Cette anomalie nous a sauté aux yeux lors d’une tentative de remplacer l’expression « sécurité sociale » par « protection sociale » il n’y a pas longtemps. La sécurité sociale n’est-elle pas, depuis la Libération, une institution fondamentale de la République, une traduction essentielle de la république sociale ? Il ne surprendra personne que nous souhaitions la protéger et même la proclamer, non pas au nom du passé, mais au nom de l’avenir. (Applaudissements sur les bancs du groupe GDR-NUPES. – M. Benjamin Lucas-Lundy applaudit également.)
Comment est-il possible que la sécurité sociale ne soit pas reconnue dans la Constitution comme une institution fondamentale ? Comment se fait-il que ses ambitions et ses principes n’y soient pas énoncés ? Pourquoi ne pas le faire aujourd’hui ? Qu’on me donne un seul argument valable contre cette proposition.
Toutes les fleurs ne sont pas sans épines, mais tout le monde ou presque ne parle de la sécurité sociale qu’avec des fleurs à la bouche. Même quand il s’agit de la raboter, en rognant les droits et les vies, les fleurs demeurent dans les discours. Si les mots sont sincères, alors il faut placer la sécurité sociale à sa juste place dans la Constitution, où elle occupe, au moment où je vous parle, une place inversement proportionnelle à son rôle. Elle est plus qu’une simple politique publique, elle est une institution structurante.

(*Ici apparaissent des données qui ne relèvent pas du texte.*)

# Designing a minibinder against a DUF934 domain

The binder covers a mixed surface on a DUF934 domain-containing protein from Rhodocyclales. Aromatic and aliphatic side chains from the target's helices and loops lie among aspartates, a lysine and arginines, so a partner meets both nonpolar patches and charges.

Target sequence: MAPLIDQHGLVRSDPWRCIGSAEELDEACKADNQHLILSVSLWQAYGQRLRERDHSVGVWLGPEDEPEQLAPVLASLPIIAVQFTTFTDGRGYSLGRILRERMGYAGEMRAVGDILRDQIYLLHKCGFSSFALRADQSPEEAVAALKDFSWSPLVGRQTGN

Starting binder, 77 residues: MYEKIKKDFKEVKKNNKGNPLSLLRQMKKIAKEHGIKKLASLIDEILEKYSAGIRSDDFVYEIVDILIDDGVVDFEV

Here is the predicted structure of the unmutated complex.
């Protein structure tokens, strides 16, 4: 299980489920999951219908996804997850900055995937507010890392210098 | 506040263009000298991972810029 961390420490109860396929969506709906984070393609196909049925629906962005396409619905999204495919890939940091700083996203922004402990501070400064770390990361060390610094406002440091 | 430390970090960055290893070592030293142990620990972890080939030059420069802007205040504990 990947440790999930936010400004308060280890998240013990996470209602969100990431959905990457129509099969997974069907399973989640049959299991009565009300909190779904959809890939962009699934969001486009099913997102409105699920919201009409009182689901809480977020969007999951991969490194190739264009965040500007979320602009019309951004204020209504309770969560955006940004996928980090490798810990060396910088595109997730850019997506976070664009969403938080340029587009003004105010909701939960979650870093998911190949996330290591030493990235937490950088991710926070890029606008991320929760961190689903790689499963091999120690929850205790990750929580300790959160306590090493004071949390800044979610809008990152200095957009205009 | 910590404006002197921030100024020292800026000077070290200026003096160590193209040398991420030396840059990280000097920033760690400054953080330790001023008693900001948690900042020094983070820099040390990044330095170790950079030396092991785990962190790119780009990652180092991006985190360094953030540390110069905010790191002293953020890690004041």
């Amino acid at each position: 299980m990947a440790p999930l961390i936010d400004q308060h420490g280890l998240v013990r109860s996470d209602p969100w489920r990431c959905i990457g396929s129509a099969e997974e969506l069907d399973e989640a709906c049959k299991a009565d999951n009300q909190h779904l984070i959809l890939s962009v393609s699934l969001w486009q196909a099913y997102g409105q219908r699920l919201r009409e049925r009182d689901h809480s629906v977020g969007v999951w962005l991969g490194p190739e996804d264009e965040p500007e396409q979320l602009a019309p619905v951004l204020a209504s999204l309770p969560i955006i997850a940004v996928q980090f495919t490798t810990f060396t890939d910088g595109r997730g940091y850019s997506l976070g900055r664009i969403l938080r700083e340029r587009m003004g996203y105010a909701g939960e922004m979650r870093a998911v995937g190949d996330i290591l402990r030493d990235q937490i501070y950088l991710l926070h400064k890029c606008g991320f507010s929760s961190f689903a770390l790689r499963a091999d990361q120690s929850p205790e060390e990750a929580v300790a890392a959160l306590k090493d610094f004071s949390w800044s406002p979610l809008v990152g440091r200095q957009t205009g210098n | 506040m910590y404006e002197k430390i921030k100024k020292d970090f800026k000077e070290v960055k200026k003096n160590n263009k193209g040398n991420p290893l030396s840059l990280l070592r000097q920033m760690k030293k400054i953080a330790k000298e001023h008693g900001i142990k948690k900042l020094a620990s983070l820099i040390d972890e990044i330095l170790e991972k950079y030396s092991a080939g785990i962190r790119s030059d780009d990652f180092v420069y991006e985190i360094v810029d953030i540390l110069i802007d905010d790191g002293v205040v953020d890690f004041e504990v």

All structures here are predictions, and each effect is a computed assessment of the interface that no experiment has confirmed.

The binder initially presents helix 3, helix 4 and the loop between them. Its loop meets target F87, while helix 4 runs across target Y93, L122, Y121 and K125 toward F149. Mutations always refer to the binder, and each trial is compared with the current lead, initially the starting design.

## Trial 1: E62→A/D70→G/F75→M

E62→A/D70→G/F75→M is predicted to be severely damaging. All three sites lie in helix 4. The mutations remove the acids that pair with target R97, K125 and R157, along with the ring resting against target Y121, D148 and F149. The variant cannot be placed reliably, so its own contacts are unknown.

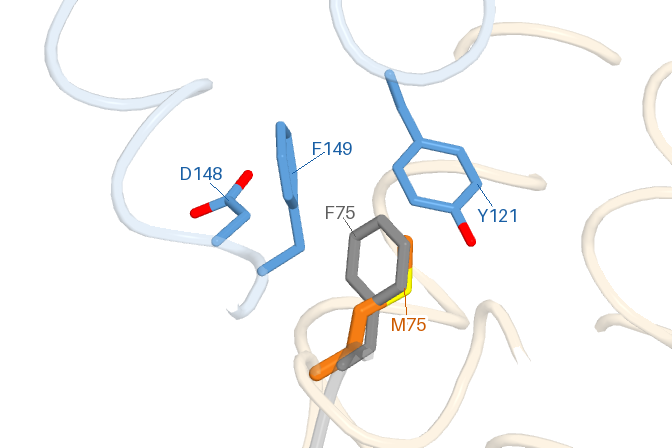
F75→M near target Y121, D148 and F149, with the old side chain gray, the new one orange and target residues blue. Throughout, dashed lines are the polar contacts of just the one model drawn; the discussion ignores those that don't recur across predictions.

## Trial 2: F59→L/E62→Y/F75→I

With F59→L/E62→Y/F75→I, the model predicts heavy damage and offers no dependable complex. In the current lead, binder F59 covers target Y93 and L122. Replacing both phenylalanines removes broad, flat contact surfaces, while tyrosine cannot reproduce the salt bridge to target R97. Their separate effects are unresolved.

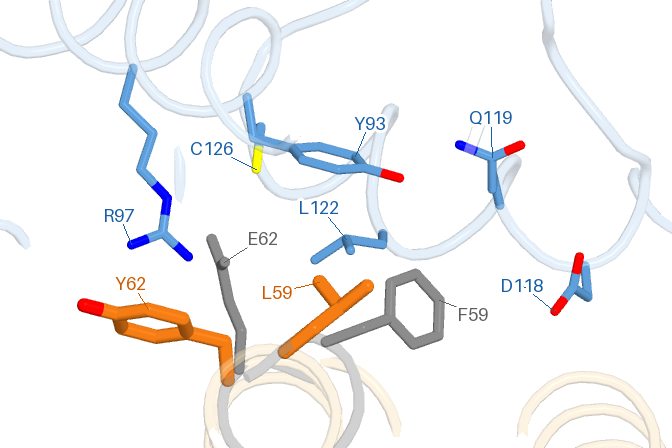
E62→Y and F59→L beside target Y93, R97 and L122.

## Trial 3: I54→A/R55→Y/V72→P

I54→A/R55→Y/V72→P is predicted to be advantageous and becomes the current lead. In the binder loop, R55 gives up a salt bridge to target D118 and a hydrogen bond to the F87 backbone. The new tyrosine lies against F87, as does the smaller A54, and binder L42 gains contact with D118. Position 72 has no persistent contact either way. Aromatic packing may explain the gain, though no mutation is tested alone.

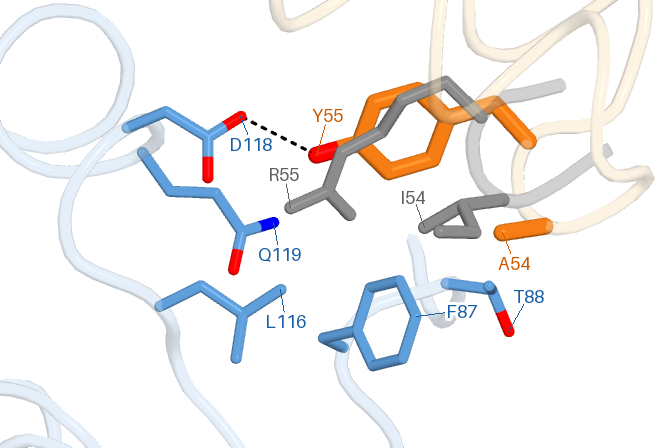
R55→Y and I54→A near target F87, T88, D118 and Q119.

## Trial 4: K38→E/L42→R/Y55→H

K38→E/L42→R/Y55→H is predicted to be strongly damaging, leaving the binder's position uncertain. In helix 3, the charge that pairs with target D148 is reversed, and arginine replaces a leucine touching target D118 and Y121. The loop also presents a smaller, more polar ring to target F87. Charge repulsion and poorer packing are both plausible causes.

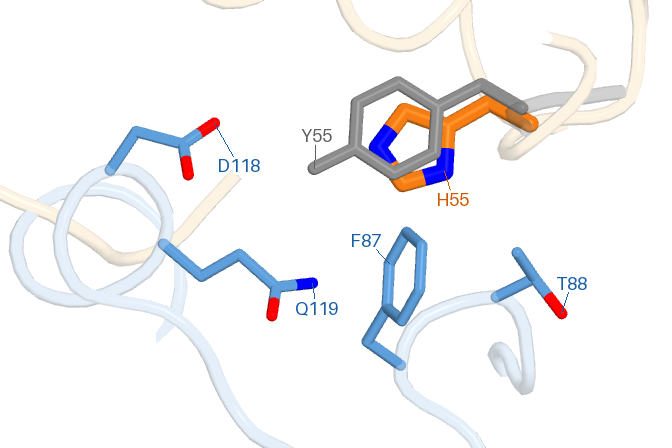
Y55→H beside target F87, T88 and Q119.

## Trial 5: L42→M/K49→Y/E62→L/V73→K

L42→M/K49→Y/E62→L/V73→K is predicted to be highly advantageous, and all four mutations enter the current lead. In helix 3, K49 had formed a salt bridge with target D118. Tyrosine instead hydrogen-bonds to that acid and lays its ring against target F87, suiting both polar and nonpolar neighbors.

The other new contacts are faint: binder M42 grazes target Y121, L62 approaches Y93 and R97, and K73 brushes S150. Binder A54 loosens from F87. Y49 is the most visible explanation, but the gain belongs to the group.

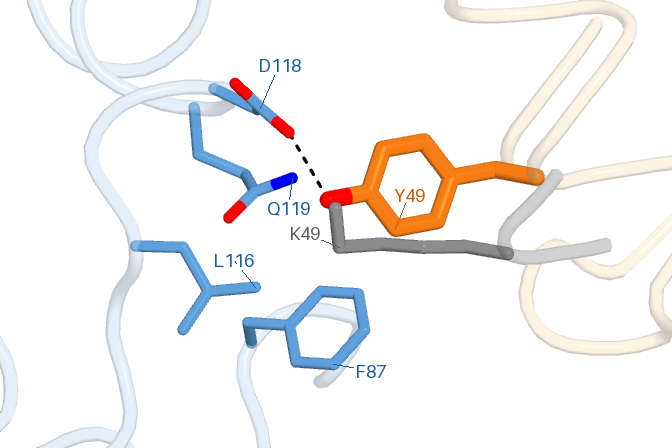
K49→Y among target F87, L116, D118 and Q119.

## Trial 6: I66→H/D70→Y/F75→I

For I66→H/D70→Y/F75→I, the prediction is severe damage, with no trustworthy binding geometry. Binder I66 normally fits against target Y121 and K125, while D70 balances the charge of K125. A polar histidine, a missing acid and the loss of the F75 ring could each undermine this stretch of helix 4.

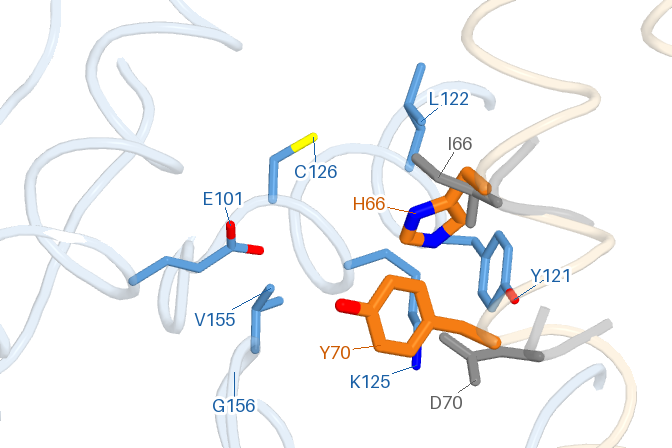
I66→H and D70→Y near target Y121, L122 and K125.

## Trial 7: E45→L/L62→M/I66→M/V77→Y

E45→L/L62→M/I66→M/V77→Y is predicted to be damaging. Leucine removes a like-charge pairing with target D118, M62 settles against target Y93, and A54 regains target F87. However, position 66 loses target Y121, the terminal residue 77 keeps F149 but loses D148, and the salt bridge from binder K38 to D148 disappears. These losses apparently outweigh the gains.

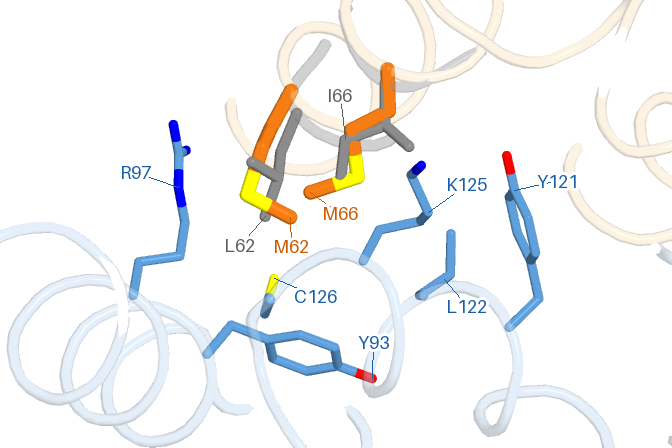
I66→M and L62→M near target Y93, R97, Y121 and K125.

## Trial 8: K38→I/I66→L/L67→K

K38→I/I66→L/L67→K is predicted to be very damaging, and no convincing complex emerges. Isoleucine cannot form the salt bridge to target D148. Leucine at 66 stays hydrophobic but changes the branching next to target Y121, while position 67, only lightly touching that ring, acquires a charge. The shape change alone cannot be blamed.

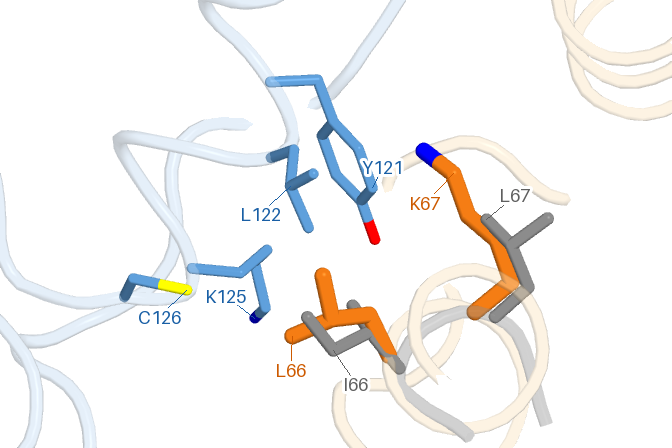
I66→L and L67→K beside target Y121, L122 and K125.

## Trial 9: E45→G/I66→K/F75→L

La rédaction de la proposition de loi constitutionnelle est simple et directe. Elle préserve les prérogatives du législateur et la marge d’interprétation du juge, mais elle leur donne une indication nouvelle. L’élévation de la protection de la sécurité sociale au niveau constitutionnel aura des effets concrets dans l’interprétation du droit. Elle figurera dans l’identité constitutionnelle de la France, au cas où notre modèle social serait mis en cause.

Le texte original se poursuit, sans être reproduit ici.